The Kremlin’s poisoned critic, Alexei Navalny, claims in a new viral video that Russian President Vladimir Putin owns an opulent billion-dollar palace that was built with funds obtained fraudulently, according to reports.

The video report detailing the allegations was released by Navalny’s team on Tuesday, two days after the dissident was arrested for 30 days after his return to Moscow. As of Wednesday, it had already received over 35 million views.

Navalny, in the filming, says Putin’s allies, including oil chiefs and billionaires, paid for the construction of the $ 1.35 billion palace on the Black Sea, the BBC reported.

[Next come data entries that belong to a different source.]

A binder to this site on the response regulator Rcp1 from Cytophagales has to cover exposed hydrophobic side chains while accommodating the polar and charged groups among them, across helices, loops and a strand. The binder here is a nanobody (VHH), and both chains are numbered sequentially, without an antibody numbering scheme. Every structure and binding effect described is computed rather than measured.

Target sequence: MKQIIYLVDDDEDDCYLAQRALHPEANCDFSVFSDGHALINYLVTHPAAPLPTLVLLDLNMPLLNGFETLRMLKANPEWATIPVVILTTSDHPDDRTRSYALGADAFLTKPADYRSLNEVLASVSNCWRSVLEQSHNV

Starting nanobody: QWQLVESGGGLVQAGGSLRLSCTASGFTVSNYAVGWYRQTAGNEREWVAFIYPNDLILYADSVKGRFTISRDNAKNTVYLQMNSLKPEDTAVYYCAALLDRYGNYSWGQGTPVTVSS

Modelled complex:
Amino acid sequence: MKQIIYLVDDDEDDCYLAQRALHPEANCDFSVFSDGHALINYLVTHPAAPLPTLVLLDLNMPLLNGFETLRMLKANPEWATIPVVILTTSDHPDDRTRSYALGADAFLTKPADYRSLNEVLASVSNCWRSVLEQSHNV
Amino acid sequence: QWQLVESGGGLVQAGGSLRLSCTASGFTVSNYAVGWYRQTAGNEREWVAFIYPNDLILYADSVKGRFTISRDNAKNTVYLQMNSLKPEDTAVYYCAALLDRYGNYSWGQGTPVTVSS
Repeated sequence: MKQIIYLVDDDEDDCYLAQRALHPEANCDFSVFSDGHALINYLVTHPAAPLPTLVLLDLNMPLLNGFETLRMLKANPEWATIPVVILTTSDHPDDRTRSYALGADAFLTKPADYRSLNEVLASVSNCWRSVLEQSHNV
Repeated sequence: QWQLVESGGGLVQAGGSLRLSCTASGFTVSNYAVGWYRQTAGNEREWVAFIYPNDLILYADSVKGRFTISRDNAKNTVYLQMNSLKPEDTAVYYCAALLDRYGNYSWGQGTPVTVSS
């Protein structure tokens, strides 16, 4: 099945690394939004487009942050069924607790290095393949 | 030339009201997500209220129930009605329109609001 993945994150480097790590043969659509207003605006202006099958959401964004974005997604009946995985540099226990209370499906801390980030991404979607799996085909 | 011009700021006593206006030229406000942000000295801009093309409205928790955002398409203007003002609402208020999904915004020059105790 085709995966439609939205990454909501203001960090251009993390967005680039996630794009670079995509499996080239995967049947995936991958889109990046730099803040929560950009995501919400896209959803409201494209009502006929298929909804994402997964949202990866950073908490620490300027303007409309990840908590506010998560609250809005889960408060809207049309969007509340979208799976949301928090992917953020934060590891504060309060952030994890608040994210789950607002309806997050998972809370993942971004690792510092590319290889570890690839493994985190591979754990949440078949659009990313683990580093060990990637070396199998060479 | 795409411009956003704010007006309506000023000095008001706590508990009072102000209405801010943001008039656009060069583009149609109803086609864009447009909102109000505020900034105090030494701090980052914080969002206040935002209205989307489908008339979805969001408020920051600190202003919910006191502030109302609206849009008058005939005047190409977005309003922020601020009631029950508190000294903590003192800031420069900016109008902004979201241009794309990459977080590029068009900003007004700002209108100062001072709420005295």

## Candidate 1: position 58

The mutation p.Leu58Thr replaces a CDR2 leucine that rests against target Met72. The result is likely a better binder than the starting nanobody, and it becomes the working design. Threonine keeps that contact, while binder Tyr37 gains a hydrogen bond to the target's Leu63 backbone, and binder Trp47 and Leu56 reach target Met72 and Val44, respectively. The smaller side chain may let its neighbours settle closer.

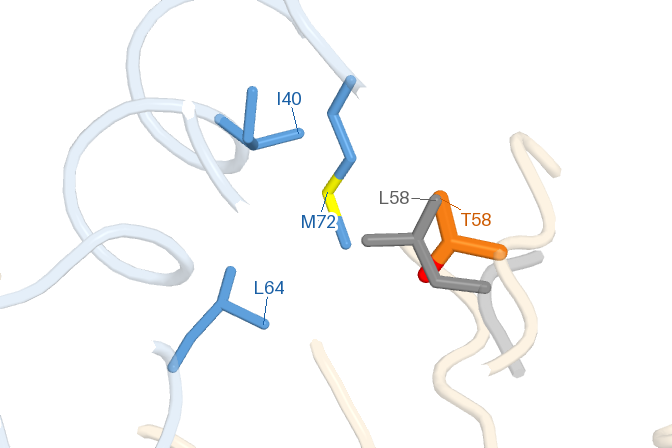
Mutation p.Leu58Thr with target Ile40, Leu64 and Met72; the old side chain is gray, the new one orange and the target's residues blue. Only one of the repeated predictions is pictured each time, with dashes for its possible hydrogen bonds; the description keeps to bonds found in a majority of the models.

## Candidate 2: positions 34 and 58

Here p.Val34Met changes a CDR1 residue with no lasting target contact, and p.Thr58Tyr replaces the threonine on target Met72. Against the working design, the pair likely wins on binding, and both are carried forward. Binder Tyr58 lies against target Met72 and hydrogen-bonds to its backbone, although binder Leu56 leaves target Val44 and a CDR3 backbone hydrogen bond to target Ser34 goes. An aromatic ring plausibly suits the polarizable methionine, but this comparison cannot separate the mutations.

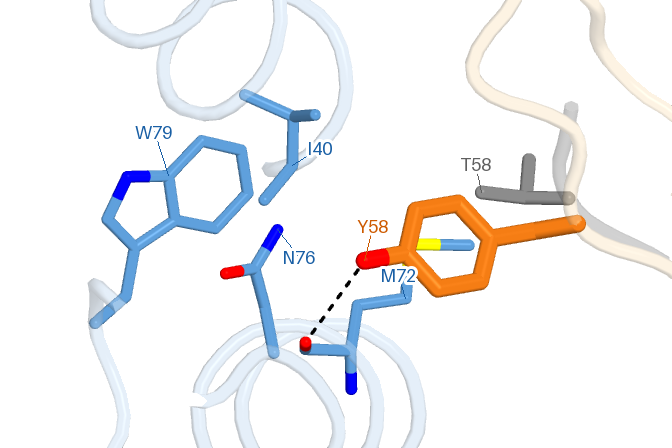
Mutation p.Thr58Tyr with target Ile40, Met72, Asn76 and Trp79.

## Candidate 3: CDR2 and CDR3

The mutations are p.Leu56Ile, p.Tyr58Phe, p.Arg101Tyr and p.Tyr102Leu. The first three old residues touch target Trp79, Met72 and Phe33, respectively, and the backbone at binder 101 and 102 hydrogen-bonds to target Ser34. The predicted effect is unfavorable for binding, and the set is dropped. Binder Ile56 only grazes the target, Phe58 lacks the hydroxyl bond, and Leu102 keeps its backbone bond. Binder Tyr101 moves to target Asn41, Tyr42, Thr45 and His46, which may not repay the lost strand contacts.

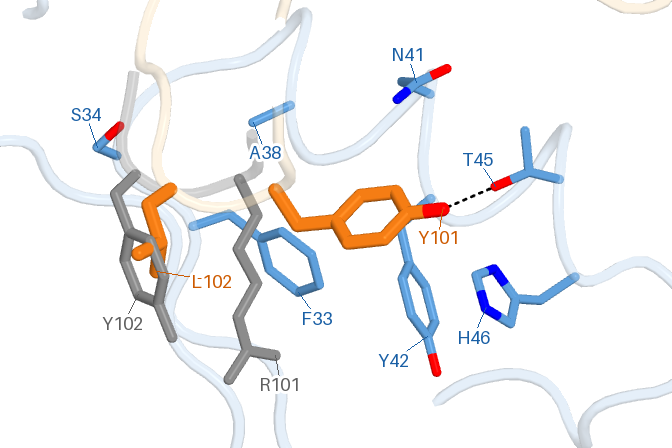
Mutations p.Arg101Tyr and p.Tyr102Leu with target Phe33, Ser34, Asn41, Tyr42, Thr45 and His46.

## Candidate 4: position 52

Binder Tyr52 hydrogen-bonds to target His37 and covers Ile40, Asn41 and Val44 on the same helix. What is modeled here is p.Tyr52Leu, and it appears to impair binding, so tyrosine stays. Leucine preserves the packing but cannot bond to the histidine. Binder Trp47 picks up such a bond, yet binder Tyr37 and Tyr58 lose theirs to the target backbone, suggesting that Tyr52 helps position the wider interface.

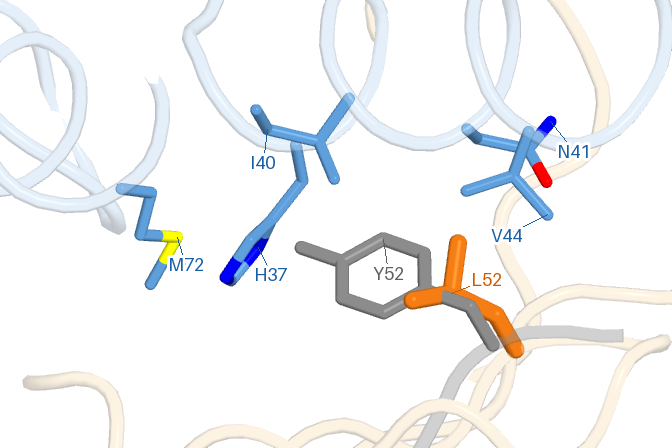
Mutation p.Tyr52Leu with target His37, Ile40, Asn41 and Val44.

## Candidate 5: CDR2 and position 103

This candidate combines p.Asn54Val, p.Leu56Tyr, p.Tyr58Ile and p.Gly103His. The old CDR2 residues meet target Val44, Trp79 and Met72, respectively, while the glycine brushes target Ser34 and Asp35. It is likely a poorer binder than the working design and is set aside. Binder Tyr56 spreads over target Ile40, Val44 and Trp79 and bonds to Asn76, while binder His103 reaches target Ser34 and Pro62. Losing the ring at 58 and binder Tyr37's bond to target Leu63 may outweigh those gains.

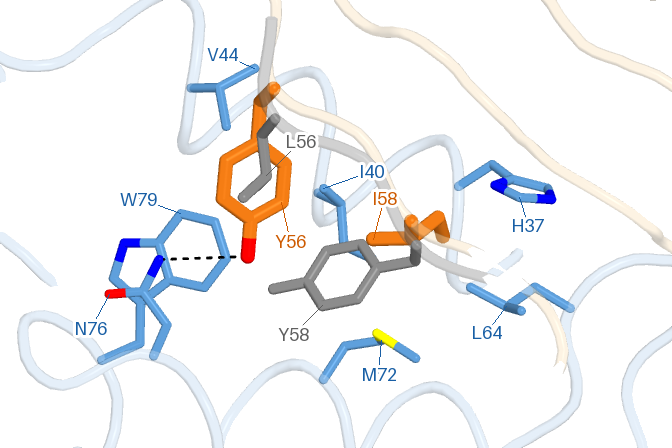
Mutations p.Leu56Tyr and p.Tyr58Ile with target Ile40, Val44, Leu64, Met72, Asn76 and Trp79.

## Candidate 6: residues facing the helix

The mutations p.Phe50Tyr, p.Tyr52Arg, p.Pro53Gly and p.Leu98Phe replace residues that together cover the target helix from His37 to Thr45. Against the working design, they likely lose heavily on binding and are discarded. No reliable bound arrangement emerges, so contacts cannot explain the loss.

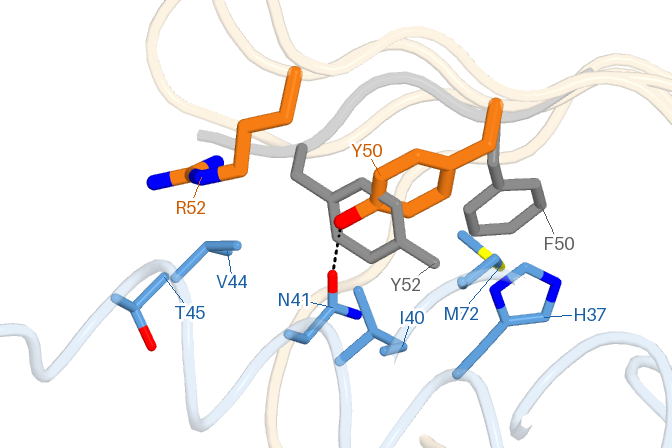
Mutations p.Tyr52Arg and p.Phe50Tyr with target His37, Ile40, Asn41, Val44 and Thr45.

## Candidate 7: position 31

“[They] they built a palace for the chief with that money, ”says Navalny, according to the report. He added that it was built “with the biggest bribe in history”.

The Kremlin struck back on Wednesday, denying that Putin owns the palace.

“All of these statements are absolutely unfounded,” Putin’s spokesman, Dmitry Peskov, told the Moscow Times, citing Interfax. “This is pure nonsense.”

Peskov said the palace “has nothing to do with the president or the Kremlin, so we have no desire to be interested,” according to the report.

The Kremlin critic, Alexei Navalny, is escorted out of a police station in Khimki, outside Moscow, after a court order that ordered him to be arrested for 30 days.
Kremlin critic Alexei Navalny is escorted out of a police station in Khimki, just outside Moscow, after a court order that ordered him to be arrested for 30 days.
AFP via Getty Images

The video claims that the palace is equipped with a casino and an underground ice rink.

“It has impregnable fences, its own port, its own security, a church, its own authorization system, a no-fly zone and even its own border checkpoint,” said Navalny, according to the BBC.

“It is a separate state within Russia. And in this state there is only one irreplaceable tsar: Putin, ”he says.

Navalny was taken into custody on Sunday night after flying home for the first time since he was poisoned last summer.

His arrest was ordered by the Moscow prison service in connection with alleged violations of a suspended sentence in an embezzlement case that he insists was forged.

The dissident went into a coma during a domestic flight from Siberia to Moscow on August 20. Two days later, he was transferred from one hospital in Siberia to another in Berlin.

Laboratories in Germany, France and Sweden, and tests by the Organization for the Prohibition of Chemical Weapons, established that he was exposed to a Soviet-era nerve agent, Novichok.